The Inner Lives of Famous Faces

The Prowler (1951)
directed by Joseph Losey
rating: 4 out of 5 cravats
seen on the screen at The Egyptian Theatre

On the one hand, The Prowler is exactly what James Ellroy says it is, which is what got us into the theater in the first place. "Suffocating, ugly passion" does wonders at the box office, but I remember less about the escalating insanity that compels the principal players towards a ghost town in the desert (the landscape of atom bombs) than the early late-night scenes where the unfortunate object of Van Heflin's affection waits by the radio alone. So, probably, does Ellroy, and so does everyone. They're lush and lonely scenes. Evelyn Keyes' husband is a DJ, and each night he serenades her in his own sonorous, selfish way. When he goes off the air, she turns off the stereo and waits for him.

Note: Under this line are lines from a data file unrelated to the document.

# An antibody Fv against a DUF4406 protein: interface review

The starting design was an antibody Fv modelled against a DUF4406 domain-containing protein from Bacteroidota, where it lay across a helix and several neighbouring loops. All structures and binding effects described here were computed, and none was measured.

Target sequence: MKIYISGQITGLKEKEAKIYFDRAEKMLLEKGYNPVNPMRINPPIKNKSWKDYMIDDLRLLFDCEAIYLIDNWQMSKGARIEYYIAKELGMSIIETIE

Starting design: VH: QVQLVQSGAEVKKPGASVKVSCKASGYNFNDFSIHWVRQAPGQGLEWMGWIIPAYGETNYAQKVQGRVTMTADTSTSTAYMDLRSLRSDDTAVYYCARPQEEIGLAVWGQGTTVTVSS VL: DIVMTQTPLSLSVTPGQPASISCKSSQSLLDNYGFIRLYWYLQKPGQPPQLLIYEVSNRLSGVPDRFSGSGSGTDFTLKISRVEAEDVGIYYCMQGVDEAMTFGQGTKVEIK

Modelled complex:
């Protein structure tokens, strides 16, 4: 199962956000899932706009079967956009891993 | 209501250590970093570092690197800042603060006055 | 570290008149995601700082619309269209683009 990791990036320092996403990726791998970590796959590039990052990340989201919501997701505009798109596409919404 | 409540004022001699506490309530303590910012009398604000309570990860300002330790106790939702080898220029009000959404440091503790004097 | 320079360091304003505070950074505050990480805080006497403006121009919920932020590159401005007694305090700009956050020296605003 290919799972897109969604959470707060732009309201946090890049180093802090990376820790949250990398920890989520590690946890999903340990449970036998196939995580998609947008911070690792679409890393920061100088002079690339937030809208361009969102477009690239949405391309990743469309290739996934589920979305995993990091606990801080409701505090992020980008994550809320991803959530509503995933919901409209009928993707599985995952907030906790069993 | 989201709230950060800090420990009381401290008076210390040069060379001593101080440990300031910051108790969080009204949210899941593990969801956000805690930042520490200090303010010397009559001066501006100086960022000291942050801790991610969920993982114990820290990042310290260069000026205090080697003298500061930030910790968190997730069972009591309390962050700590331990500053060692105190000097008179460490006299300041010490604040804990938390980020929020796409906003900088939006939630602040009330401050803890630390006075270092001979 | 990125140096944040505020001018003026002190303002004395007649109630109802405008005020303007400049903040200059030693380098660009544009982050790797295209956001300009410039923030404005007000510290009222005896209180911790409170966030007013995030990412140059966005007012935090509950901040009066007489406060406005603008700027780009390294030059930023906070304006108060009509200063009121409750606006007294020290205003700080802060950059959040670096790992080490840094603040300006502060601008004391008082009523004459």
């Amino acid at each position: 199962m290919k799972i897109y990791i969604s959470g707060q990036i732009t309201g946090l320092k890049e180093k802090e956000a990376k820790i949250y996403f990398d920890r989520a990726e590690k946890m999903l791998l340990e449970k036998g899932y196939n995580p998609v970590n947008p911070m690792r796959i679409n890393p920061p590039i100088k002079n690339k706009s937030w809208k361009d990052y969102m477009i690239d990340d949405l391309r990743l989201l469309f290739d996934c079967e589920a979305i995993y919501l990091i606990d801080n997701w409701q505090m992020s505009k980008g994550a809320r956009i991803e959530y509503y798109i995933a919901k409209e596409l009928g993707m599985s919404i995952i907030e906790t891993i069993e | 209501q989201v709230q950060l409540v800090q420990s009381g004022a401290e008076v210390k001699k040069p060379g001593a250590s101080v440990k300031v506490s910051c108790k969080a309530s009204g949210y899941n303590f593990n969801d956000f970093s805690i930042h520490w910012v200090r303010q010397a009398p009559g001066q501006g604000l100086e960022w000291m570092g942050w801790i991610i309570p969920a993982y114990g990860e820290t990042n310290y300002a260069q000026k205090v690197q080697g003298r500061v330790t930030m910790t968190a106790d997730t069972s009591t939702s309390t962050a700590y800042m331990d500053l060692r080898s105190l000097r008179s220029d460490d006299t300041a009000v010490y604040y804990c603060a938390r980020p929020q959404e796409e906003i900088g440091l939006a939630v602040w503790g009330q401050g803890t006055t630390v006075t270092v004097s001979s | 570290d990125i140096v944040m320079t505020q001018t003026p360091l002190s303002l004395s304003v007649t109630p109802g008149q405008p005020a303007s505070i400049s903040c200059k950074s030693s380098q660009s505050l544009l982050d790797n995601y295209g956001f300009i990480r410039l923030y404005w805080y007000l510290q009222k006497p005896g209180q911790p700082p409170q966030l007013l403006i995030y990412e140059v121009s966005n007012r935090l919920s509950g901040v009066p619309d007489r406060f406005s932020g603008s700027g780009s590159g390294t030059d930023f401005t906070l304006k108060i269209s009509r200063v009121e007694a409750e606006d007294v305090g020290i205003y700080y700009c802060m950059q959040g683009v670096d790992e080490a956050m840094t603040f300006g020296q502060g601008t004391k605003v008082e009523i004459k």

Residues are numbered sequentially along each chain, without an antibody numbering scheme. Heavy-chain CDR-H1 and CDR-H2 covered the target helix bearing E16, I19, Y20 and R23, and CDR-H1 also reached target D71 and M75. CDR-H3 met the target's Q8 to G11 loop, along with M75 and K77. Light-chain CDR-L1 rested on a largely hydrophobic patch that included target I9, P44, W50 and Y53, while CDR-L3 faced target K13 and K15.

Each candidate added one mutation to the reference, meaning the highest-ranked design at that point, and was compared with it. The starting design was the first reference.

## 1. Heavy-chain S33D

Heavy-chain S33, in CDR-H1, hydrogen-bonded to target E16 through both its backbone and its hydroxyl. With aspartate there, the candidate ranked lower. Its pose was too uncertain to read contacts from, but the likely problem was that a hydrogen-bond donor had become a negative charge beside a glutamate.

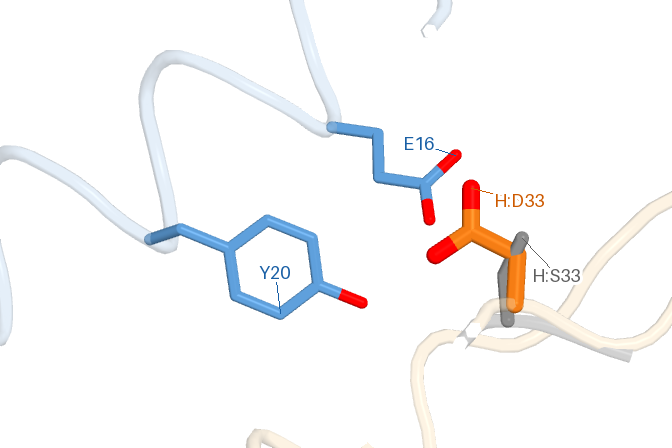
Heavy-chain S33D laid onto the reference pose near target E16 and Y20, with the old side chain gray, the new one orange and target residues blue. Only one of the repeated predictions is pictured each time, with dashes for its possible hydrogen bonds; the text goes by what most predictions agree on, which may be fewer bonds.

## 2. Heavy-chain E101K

Their quiet Los Angeles neighborhood, the oddity of empty lots, and the quick transition from a comforting voice to silence renders the possibility that someone outside is looking in both terrible and comforting. There's a hall of fame in movies strictly for the night air in California, from The Big Sleep to Fallen Angel to this. The parallel on both ends - the psychotic and narcotic qualities to The Prowler that wash the senses clean - to the Dream Factory then and now means you never really lose Old Hollywood. One has to embrace the fact that John Huston financed this movie for Keyes even though he'd already divorced her: rapturous, rotted-heart contradictions.

Observe and Report (2009)
directed by Jody Hill
rating: 1 out of 5 cravats
seen on the screen at Grauman's Chinese Theatre

In March, I hadn't heard of Jody Hill. After Eastbound & Down I would follow him anywhere, and an afternoon show at a nearly empty Chinese Theatre seemed like an easy enough campaign on paper. There's no point in mincing words. I didn't like Observe and Report. It's mean-spirited, confused, and cruel. But I'm willing to try and give Hill the benefit of the doubt.

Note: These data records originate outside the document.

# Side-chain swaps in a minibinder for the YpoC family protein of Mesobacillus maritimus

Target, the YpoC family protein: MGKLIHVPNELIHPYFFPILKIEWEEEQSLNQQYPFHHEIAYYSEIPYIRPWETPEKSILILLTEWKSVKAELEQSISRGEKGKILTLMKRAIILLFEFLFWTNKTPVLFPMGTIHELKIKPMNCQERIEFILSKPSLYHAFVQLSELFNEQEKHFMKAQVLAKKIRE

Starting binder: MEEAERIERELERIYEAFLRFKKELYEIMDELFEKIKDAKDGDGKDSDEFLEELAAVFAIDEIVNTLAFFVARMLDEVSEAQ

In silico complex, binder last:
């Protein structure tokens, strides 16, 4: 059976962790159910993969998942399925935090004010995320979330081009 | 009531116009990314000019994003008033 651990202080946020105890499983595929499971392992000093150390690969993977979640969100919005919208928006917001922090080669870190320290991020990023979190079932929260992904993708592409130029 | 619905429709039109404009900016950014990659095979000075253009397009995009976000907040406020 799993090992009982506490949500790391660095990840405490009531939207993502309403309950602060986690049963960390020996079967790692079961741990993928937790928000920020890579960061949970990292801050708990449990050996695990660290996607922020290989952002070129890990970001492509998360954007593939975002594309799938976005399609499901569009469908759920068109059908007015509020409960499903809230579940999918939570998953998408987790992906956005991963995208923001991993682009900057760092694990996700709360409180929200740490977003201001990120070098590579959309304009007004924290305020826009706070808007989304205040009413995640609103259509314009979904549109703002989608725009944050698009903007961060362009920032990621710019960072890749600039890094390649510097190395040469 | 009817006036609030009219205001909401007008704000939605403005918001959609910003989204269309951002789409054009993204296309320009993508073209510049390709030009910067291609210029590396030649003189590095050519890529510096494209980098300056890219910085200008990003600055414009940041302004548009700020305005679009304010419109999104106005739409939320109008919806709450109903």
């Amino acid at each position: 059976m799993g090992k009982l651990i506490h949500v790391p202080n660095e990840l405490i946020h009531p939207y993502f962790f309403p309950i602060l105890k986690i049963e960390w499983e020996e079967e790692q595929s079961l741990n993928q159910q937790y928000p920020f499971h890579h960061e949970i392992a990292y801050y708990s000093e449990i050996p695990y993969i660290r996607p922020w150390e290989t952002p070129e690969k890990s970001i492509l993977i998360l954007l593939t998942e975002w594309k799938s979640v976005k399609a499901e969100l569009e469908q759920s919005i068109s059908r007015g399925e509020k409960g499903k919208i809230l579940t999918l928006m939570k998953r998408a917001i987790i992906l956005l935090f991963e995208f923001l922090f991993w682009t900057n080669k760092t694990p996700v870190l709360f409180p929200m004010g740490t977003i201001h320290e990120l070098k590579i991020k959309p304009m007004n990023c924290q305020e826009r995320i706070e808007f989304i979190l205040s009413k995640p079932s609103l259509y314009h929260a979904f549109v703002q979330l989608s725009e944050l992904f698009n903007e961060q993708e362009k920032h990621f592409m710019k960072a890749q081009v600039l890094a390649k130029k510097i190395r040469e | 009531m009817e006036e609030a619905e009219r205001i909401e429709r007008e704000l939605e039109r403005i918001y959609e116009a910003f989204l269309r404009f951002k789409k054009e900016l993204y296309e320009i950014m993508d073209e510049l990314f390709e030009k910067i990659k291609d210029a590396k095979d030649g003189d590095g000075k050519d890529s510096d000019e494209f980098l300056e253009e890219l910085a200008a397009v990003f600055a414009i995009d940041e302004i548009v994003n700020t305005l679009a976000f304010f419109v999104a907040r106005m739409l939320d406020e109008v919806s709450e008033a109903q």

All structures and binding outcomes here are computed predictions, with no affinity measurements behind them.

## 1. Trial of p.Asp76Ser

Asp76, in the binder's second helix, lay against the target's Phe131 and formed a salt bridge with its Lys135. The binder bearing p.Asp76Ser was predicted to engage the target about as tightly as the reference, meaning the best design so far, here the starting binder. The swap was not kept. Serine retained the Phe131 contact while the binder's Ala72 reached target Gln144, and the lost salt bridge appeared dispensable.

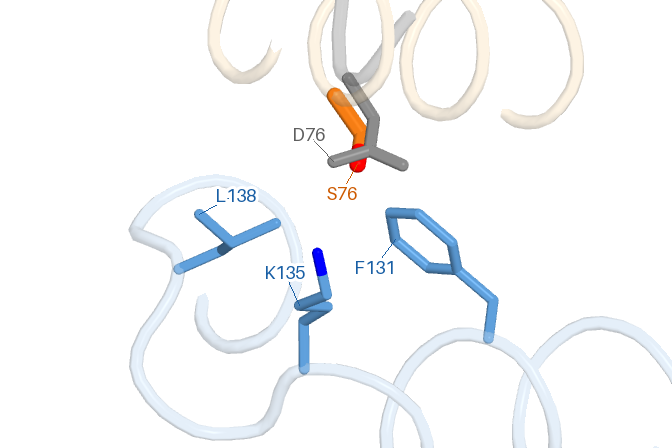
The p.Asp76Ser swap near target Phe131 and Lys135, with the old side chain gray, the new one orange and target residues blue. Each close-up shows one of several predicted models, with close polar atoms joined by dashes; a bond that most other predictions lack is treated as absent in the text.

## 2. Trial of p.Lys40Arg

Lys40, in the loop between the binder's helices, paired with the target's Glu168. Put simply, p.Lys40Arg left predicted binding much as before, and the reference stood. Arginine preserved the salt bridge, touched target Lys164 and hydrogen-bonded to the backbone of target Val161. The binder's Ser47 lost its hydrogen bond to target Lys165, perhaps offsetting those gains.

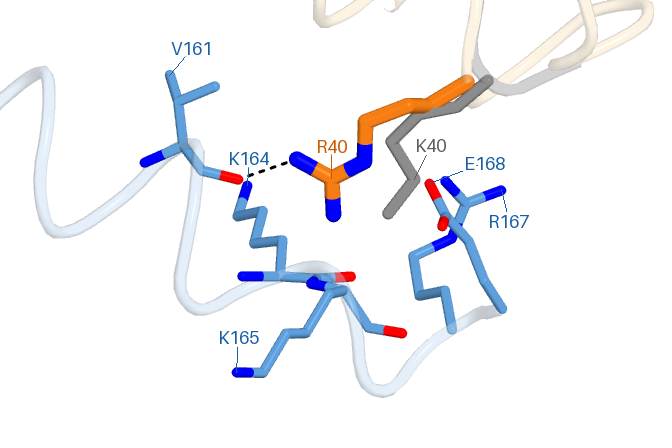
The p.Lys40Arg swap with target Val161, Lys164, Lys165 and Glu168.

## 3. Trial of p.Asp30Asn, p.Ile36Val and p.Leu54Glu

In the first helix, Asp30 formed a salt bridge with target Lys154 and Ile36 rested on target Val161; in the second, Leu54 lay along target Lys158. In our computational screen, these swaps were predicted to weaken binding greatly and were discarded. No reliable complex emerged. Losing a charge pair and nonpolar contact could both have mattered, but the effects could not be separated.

When David Gordon Green went to Hollywood, Hill - his classmate - stayed behind. For ten years, he went to the movies in North Carolina and watched whatever it was that Ben Stiller and Will Ferrell starred in. "These are funny," Hill would think, but they could be funnier, and more violent, with lots more swearing. When Knocked Up came out, I like to think that Hill, like me, couldn't move past that most ridiculous of premises - the beauty and the slob - and that, very possibly, he turned to Danny McBride or Ben Best and said, "That would never happen in real life." In real life, it wouldn't be funny if Seth Rogen got Katherine Heigel drunk and then had sex with her, because she'd need to have a lot to drink to do it, and Knocked Up - which never mentions the word "abortion" - never mentions the word "rape" either.

Flush from the success of The Foot Fist Way (apparently Eastbound & Down got underway after O & R), Hill gets to make his Hollywood movie. He casts Seth Rogen (probably because he has to, but it fits), and all the things Hill's been thinking about for ten years become manifest in one very horrible moment: a rape scene. He wants his comedy to be different, he thinks - he throws around Taxi Driver in interviews - but when the moment comes, he pulls his punch. It would be worse if Anna Farris, passed out on her bed with vomit on the pillow, said nothing; what she says doesn't change anything, but it lessens the blow of what we've just realized we're watching. I made it through the rest of the movie this way, when I might have walked out instead.

But even if I'm right - if a nod is as good as a wink to blind Judd Apatow - I can still feel a little sick just having written those last two paragraphs. I don't have to like Observe and Report, and I don't.